** Opening Dataset extract block **

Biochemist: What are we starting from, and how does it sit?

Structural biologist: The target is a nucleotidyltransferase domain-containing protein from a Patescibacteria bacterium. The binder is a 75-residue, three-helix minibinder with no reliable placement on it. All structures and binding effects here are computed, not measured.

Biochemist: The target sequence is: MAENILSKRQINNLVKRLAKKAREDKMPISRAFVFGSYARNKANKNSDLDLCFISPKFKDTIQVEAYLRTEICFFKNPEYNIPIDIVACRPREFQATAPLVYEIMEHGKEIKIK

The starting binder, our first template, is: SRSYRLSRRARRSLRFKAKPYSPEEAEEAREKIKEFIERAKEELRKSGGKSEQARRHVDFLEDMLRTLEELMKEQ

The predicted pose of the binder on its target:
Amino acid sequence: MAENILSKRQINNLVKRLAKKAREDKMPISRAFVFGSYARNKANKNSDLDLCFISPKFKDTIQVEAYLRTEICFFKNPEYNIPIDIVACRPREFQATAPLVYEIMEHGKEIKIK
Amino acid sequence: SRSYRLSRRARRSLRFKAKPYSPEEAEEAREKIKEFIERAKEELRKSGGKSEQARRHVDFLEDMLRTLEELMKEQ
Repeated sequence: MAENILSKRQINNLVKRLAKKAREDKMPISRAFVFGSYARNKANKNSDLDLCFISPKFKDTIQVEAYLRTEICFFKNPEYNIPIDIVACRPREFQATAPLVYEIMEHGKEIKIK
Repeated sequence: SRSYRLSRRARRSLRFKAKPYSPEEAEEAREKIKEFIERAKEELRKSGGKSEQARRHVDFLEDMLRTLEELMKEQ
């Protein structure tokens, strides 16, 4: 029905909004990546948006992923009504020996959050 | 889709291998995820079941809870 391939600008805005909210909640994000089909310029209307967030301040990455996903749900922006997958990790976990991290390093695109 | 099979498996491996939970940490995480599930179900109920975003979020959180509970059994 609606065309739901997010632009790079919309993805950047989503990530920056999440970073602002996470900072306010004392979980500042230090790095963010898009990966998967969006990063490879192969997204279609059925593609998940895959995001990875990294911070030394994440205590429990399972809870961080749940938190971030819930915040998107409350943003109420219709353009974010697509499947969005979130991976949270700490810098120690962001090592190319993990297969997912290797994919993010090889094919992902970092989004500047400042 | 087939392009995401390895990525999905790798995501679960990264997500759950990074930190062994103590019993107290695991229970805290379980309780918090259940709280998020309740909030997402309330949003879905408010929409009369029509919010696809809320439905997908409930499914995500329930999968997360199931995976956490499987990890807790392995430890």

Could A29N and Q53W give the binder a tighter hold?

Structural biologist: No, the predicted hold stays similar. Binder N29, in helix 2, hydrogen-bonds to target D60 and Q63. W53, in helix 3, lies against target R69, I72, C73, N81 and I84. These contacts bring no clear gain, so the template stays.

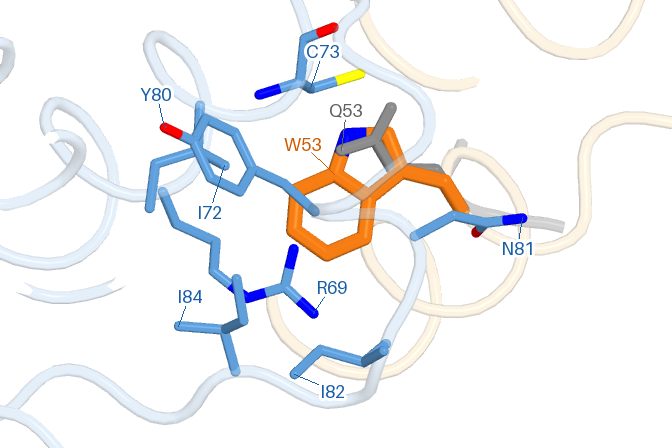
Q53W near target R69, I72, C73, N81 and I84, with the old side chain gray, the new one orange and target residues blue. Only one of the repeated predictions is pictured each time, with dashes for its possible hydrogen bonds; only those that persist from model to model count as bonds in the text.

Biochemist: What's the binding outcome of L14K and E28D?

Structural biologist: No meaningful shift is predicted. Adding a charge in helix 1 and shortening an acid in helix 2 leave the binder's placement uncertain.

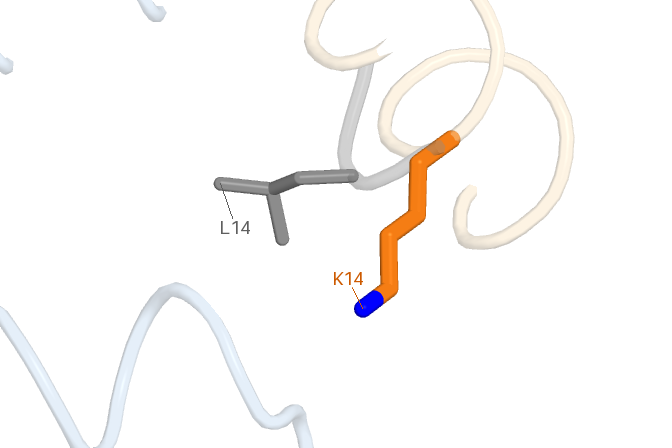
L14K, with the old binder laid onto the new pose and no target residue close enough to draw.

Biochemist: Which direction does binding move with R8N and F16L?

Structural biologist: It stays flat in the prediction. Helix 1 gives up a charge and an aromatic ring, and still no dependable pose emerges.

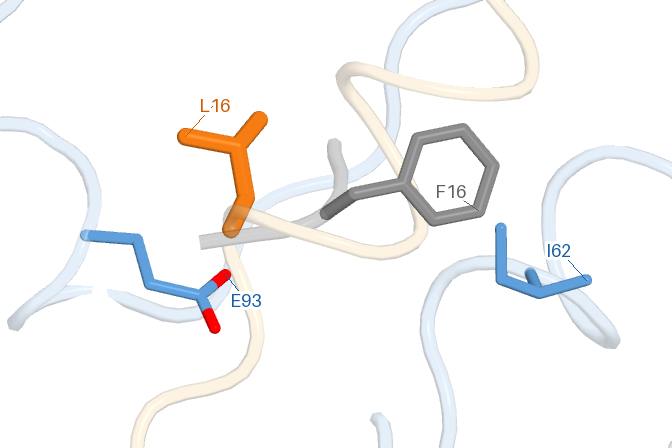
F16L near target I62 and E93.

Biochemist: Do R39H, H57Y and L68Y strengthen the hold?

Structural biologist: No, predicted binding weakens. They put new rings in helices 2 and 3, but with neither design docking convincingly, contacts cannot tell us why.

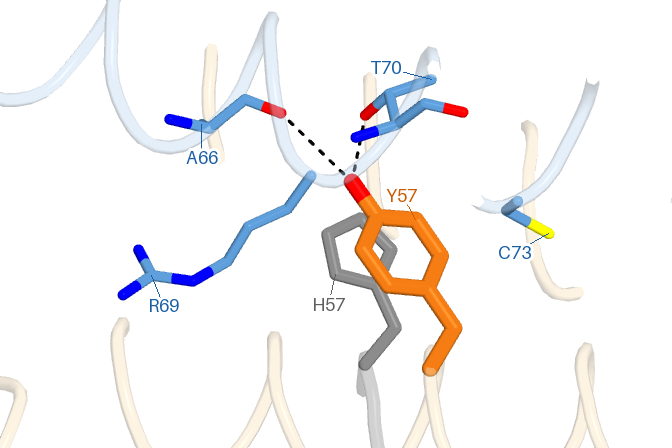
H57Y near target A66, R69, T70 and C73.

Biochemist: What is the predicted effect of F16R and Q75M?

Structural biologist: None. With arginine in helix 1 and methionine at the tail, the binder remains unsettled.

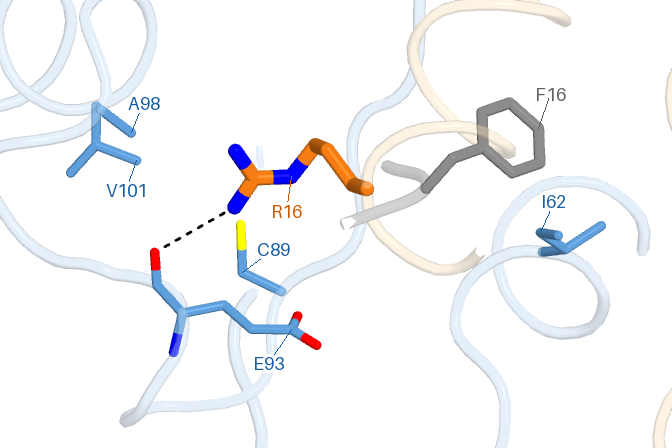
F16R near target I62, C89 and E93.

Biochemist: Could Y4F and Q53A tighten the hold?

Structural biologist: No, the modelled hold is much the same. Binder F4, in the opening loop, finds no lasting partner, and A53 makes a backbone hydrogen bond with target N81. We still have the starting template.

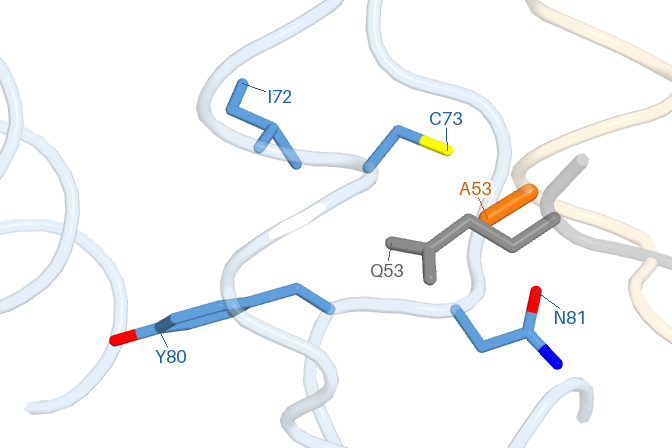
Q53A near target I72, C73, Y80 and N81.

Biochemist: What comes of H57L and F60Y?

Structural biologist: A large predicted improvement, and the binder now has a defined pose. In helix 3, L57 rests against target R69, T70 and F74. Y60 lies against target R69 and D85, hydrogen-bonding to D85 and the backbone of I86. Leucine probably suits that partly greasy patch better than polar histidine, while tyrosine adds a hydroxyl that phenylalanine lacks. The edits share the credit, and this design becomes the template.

** Closing Dataset extract block **

▸ Exercise description: Please return every line of the records above that contains the word "MAENILSKRQINNLVKRLAKKAREDKMPISRAFVFGSYARNKANKNSDLDLCFISPKFKDTIQVEAYLRTEICFFKNPEYNIPIDIVACRPREFQATAPLVYEIMEHGKEIKIK".

▸ Reply to the exercise:
Biochemist: The target sequence is: MAENILSKRQINNLVKRLAKKAREDKMPISRAFVFGSYARNKANKNSDLDLCFISPKFKDTIQVEAYLRTEICFFKNPEYNIPIDIVACRPREFQATAPLVYEIMEHGKEIKIK
Amino acid sequence: MAENILSKRQINNLVKRLAKKAREDKMPISRAFVFGSYARNKANKNSDLDLCFISPKFKDTIQVEAYLRTEICFFKNPEYNIPIDIVACRPREFQATAPLVYEIMEHGKEIKIK
Repeated sequence: MAENILSKRQINNLVKRLAKKAREDKMPISRAFVFGSYARNKANKNSDLDLCFISPKFKDTIQVEAYLRTEICFFKNPEYNIPIDIVACRPREFQATAPLVYEIMEHGKEIKIK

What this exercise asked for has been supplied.